--- SOURCE RECORDS ---
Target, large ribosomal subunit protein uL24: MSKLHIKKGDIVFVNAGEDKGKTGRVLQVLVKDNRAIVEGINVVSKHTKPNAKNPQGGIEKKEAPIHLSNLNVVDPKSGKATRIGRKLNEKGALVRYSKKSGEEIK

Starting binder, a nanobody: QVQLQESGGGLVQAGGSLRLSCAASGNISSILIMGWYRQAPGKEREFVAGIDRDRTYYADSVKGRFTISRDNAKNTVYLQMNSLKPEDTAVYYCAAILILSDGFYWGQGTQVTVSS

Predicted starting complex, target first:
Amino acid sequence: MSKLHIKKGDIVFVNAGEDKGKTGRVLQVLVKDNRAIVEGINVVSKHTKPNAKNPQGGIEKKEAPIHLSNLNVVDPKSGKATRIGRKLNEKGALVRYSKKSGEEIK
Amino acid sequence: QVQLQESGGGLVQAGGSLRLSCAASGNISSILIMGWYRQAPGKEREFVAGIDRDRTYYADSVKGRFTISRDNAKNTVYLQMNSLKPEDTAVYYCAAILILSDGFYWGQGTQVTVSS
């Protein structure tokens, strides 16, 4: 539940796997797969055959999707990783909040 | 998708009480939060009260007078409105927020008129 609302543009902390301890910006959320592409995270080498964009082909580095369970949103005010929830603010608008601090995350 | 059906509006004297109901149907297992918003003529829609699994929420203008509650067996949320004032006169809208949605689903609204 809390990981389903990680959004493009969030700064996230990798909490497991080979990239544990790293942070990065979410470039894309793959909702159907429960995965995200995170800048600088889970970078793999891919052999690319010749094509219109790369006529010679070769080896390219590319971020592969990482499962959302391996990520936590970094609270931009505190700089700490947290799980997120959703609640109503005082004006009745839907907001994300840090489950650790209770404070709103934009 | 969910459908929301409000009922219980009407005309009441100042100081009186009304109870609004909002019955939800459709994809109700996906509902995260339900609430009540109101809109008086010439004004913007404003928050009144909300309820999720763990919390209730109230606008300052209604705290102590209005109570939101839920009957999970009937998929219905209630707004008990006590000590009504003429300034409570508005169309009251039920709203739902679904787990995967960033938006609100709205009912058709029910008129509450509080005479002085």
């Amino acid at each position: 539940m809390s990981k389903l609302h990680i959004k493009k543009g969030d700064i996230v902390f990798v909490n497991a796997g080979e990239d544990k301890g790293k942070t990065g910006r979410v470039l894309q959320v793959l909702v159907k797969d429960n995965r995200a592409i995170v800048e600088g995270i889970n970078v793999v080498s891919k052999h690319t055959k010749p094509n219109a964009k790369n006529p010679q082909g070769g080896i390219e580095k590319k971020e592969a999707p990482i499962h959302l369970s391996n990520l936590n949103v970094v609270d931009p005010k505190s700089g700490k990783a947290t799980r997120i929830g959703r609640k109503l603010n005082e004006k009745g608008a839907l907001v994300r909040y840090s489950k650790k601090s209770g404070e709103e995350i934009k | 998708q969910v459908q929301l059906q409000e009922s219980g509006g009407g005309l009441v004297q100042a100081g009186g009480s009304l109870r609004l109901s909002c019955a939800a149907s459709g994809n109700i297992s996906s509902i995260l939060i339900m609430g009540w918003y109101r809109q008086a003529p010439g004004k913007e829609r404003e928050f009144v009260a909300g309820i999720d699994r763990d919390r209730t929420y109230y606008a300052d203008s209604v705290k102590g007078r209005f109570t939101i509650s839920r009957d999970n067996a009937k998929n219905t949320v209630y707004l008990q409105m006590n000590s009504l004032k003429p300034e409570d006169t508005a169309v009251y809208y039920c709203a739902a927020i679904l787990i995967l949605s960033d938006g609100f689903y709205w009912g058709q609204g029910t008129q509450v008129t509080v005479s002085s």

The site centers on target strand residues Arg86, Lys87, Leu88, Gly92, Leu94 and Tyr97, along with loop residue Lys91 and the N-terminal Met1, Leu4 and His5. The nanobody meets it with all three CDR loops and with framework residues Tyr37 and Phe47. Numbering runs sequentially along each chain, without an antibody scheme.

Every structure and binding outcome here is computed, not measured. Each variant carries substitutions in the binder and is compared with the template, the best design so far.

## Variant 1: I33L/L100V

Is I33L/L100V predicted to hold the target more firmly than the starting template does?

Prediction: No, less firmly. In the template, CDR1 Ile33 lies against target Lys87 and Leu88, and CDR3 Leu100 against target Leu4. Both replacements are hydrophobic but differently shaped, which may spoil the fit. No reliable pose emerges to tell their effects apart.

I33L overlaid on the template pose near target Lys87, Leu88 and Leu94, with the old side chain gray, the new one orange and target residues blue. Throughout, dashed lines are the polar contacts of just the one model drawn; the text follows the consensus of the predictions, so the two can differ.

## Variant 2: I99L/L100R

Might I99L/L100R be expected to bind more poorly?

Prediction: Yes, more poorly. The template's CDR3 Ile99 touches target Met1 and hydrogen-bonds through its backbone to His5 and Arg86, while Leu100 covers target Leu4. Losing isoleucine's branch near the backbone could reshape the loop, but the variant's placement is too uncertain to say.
---
— ACTIVITY —
Nothing but a number is expected here: the number of lines in the entries that include the word "chain".

— RESULT FOR THIS TASK —
2